TAURASI: “The scoring was something that I really didn’t do much of early on, because in college I never averaged more than 16, 17 points. I was never a huge scorer, even in my first couple years in the WNBA. Scoring was always in the back seat. Obviously, (former Mercury coach Paul) Westhead’s style of play benefits your scoring. I’ve always loved passing the basketball, making other people better. And on the other side, rebounding and blocking shots is something I’ve always done; I’ve just tried to improve in those areas and be a little bit more consistent every game.”

WNBA.com: If you and the Mercury were to come through in the 2009 WNBA Finals and win another title this year, what would it mean to win an MVP in a year you also won the title?

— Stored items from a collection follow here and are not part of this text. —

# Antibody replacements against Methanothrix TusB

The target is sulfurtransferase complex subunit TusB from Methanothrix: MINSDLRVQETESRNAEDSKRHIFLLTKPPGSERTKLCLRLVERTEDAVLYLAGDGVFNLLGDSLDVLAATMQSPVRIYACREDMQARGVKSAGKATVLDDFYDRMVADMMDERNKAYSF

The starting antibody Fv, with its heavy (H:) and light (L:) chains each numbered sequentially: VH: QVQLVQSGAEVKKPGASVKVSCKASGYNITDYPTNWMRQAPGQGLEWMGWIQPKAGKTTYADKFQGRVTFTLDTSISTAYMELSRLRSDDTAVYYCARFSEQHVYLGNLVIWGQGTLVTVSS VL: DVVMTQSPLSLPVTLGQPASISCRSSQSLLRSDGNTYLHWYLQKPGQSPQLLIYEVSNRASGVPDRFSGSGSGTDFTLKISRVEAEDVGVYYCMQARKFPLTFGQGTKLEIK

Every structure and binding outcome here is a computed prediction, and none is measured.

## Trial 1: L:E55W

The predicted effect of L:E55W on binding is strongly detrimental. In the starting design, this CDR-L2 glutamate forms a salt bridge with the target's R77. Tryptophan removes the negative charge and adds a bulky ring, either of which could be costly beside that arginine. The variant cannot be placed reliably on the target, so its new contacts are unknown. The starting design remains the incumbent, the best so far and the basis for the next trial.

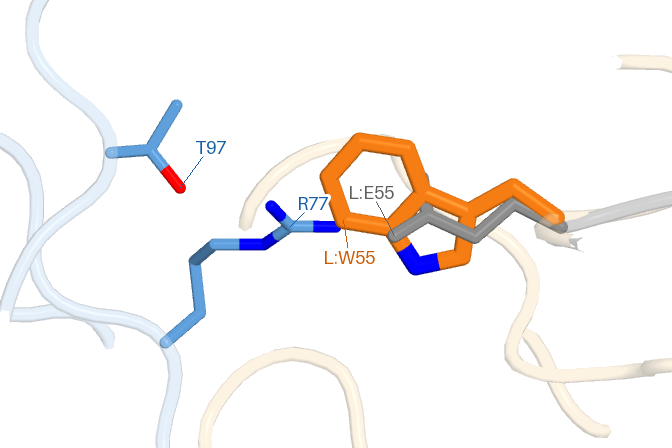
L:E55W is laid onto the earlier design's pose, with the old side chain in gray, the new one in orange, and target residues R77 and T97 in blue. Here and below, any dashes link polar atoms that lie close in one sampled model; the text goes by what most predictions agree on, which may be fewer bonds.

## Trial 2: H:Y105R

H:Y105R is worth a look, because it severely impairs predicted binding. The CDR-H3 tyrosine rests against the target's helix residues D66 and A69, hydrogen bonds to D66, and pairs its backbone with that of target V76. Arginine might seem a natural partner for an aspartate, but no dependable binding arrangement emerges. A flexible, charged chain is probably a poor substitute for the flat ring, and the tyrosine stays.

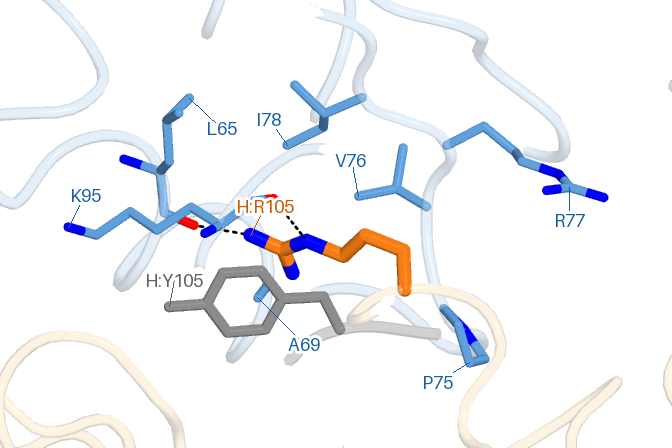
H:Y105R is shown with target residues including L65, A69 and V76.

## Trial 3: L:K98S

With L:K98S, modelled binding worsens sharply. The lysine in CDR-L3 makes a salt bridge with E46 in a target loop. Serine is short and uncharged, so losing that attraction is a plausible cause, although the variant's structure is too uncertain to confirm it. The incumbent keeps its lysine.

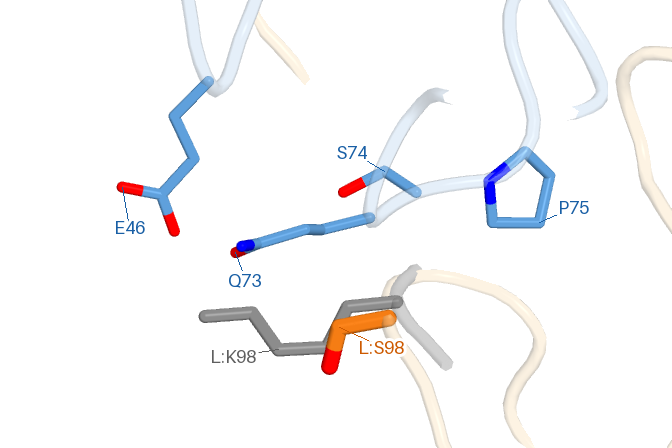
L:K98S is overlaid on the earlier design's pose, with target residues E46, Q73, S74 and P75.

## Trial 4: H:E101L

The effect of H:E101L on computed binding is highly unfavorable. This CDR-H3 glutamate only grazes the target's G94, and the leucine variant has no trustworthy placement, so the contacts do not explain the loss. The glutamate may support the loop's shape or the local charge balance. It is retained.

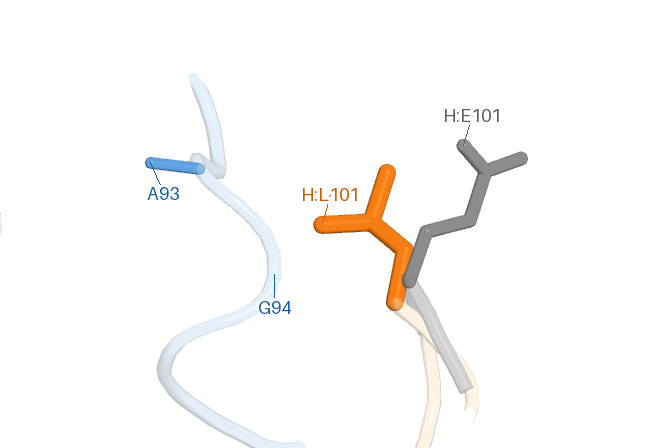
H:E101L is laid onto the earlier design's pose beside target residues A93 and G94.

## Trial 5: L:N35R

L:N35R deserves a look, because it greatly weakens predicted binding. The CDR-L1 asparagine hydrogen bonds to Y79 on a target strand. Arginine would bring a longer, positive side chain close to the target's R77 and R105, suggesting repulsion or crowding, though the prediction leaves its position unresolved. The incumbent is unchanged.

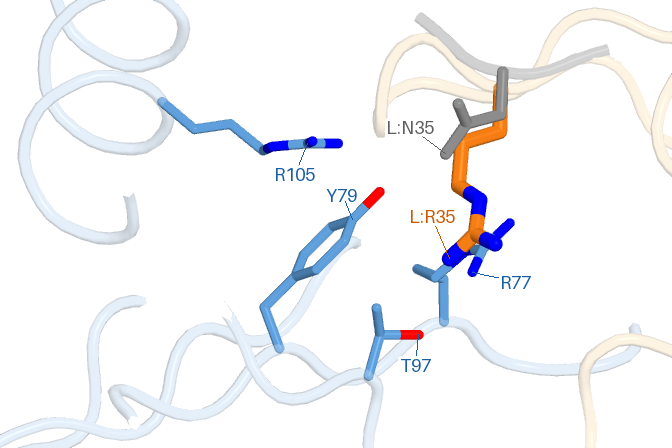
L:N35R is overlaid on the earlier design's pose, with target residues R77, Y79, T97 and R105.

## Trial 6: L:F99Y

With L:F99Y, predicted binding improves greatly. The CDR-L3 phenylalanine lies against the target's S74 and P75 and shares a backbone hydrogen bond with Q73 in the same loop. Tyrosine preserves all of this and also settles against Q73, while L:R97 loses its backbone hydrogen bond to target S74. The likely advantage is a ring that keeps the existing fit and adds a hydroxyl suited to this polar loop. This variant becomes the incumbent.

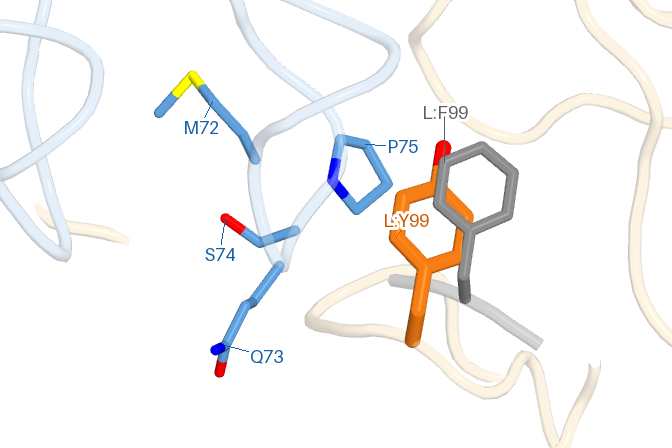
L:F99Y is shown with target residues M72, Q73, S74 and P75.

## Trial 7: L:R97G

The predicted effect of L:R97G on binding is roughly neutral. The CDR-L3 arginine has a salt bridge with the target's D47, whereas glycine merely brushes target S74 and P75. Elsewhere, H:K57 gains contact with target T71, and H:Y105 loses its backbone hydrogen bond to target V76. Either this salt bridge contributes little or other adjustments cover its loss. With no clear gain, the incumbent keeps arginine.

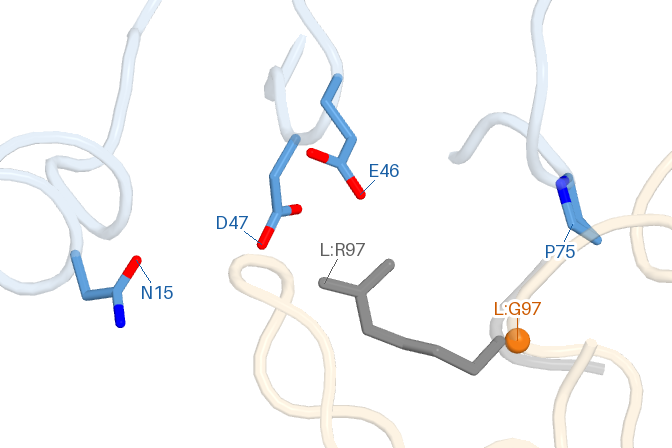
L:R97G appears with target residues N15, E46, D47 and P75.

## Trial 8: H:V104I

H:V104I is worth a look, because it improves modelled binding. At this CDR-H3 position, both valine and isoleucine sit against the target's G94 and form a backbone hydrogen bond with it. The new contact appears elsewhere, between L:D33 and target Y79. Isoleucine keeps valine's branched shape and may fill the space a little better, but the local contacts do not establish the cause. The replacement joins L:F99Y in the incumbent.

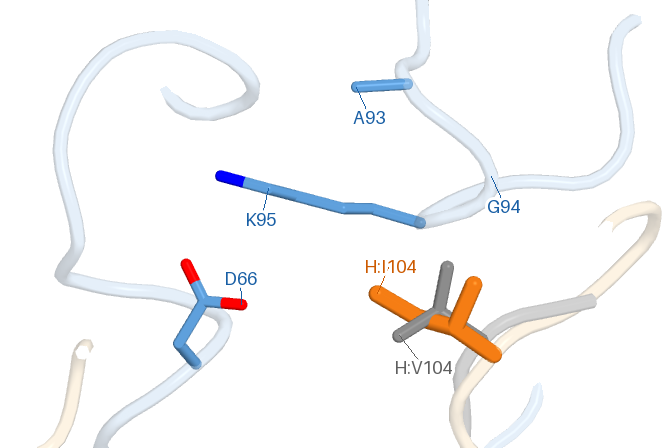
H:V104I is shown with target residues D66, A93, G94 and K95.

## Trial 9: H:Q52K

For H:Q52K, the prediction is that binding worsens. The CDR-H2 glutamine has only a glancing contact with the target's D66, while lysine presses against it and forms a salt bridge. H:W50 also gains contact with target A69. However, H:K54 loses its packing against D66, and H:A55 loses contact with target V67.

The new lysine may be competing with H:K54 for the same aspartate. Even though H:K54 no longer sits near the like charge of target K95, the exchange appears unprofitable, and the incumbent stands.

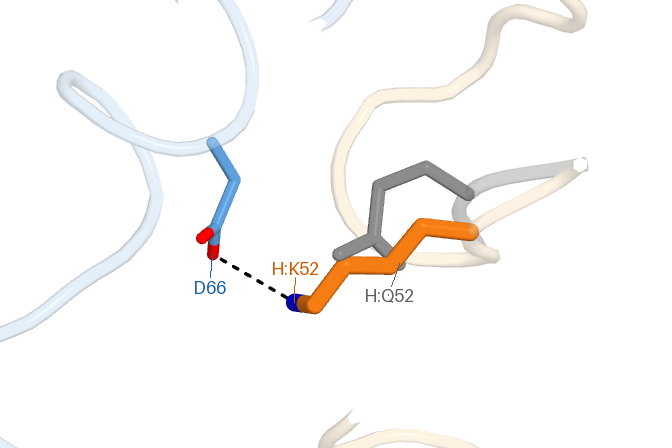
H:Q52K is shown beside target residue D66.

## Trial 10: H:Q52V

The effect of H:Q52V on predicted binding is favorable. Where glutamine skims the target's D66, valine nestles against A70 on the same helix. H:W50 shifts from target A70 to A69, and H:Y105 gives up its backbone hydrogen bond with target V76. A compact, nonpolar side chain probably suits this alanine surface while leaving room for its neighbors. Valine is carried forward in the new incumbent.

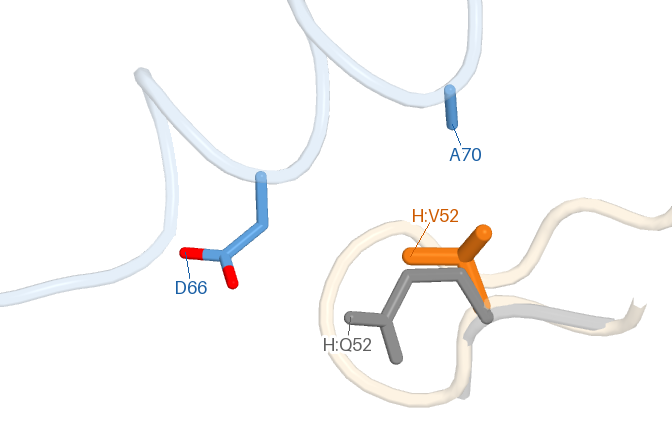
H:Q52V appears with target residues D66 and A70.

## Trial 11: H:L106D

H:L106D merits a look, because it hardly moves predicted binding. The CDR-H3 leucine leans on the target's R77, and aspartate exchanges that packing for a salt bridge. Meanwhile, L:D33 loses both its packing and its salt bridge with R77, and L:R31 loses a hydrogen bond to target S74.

TAURASI: “That’s the ultimate goal. The MVP is icing, but we need to get the cake.”

WNBA.com: You have one of the most celebrated careers in the history of women’s basketball. Where does this accomplishment of winning WNBA MVP rank with all of your other achievements?

TAURASI: “It really is an amazing achievement. Like I said before, with the people on that list, you’re talking about legends of the game. And if you want to be included in that at the end of the day then you have to make your mark. This was just an incredible year really of a lot of ups and downs, but very gratifying.”

WNBA.com: Do you ever look back on all the things you’ve accomplished so far, or is that something you are going to wait to do until your career is over?

TAURASI: “I don’t really look back on chapters right now while I’m still going through them. Maybe in five or six years I’ll look back on it and say that was a special time in my life and I got to do some incredible things with great teammates and people around me.”

WNBA.com: Finally, is there any one out there that you would like to acknowledge that help you get to this point in your career, where you are able to win WNBA MVP?

TAURASI: “With thanking people, if I make a list, I’d probably leave someone off. But I know if someone that helped reads it the paper or online, they’ll smile and know they had as much to do with it as anyone else.”